# Exercise details:
Only the lines holding "tighter" are wanted here; copy each from the listing.

# Dataset content:
* * *
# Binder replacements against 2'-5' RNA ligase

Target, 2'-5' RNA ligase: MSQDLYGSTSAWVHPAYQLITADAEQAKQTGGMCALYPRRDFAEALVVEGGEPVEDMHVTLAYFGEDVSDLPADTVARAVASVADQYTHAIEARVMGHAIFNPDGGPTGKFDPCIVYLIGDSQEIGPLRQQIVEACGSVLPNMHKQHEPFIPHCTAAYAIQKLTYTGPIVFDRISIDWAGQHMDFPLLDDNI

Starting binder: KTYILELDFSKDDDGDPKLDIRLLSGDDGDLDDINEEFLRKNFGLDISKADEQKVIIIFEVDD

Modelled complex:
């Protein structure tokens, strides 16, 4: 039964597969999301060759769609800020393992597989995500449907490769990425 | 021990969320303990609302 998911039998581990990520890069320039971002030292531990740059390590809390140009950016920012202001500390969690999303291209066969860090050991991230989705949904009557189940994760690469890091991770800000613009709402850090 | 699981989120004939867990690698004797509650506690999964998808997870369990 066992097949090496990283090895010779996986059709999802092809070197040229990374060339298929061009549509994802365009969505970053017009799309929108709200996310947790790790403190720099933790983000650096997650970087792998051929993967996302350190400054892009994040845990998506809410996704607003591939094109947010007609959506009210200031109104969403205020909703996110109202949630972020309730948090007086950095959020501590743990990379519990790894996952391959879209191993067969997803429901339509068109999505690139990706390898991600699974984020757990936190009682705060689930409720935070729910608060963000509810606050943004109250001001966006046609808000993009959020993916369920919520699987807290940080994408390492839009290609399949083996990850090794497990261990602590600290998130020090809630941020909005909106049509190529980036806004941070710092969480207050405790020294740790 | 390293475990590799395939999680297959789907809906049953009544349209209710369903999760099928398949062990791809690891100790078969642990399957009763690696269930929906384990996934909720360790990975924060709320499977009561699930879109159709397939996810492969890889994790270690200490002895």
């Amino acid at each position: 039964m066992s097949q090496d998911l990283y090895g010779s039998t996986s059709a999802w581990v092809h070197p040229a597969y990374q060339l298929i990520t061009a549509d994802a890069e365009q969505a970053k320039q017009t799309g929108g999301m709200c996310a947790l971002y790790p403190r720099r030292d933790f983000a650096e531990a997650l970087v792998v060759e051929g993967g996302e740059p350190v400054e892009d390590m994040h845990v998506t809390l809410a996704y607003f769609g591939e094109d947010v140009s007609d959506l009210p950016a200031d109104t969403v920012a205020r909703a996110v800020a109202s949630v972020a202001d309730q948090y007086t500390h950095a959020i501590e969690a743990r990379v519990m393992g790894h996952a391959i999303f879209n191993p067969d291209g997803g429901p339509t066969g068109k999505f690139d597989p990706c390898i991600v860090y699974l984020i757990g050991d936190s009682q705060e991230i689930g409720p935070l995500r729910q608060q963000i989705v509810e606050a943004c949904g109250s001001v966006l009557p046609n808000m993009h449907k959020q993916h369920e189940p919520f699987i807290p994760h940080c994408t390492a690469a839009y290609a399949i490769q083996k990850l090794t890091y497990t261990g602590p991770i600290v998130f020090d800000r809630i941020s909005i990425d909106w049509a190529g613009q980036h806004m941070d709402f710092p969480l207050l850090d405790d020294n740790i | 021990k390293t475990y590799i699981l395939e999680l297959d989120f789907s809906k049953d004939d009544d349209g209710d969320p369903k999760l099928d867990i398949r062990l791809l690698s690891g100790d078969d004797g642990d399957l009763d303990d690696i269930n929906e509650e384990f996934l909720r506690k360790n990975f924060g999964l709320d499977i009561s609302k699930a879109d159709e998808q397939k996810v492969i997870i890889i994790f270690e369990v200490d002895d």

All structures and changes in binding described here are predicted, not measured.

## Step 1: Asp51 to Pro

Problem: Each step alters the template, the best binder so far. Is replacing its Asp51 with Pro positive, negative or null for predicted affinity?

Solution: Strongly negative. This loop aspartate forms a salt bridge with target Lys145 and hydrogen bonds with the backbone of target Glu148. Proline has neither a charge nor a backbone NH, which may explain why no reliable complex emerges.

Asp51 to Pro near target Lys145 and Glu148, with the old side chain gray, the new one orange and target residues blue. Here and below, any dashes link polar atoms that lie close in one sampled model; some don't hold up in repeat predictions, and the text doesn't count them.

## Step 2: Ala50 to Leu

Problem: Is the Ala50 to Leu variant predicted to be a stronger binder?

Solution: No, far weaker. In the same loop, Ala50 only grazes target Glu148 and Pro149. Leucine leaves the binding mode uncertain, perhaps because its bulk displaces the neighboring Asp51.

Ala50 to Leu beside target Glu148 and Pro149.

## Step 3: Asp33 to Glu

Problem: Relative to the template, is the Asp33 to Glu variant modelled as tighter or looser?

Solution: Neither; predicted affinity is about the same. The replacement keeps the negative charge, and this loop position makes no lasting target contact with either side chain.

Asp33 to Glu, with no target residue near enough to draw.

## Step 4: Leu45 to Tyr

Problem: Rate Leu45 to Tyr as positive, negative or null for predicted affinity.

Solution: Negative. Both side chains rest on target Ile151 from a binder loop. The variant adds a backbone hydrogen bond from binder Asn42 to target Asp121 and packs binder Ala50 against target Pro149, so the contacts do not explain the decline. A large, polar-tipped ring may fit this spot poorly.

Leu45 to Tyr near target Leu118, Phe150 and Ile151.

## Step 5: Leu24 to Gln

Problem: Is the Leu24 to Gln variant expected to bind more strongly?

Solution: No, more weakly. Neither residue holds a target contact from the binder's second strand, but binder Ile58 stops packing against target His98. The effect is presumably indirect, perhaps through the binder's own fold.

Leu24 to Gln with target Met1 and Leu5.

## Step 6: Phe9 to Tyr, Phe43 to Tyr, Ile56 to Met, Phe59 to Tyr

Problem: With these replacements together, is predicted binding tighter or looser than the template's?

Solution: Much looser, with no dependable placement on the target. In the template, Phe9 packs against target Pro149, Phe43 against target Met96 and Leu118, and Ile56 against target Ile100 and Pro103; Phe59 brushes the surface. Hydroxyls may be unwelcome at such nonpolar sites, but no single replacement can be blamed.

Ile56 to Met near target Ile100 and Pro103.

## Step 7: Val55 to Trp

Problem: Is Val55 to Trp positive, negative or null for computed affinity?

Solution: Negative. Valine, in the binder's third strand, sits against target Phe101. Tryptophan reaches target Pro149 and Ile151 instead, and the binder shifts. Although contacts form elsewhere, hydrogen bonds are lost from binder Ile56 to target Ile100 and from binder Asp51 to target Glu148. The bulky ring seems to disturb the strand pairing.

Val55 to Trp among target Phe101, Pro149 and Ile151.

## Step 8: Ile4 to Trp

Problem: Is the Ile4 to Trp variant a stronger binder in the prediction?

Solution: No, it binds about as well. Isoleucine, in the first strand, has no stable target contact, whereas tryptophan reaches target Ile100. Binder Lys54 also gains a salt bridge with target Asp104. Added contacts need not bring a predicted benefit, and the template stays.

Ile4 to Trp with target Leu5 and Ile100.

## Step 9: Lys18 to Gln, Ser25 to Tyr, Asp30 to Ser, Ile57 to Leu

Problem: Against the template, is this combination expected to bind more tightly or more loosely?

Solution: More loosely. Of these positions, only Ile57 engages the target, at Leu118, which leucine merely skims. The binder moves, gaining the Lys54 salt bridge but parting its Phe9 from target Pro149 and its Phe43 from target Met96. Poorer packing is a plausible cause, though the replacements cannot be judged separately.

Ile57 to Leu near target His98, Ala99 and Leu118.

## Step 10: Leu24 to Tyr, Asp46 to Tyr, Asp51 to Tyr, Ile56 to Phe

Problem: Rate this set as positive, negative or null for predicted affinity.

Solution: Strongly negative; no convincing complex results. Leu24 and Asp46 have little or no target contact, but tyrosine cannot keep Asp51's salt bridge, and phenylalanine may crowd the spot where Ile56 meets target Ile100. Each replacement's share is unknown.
* * *
# Result:
Problem: Relative to the template, is the Asp33 to Glu variant modelled as tighter or looser?
Problem: With these replacements together, is predicted binding tighter or looser than the template's?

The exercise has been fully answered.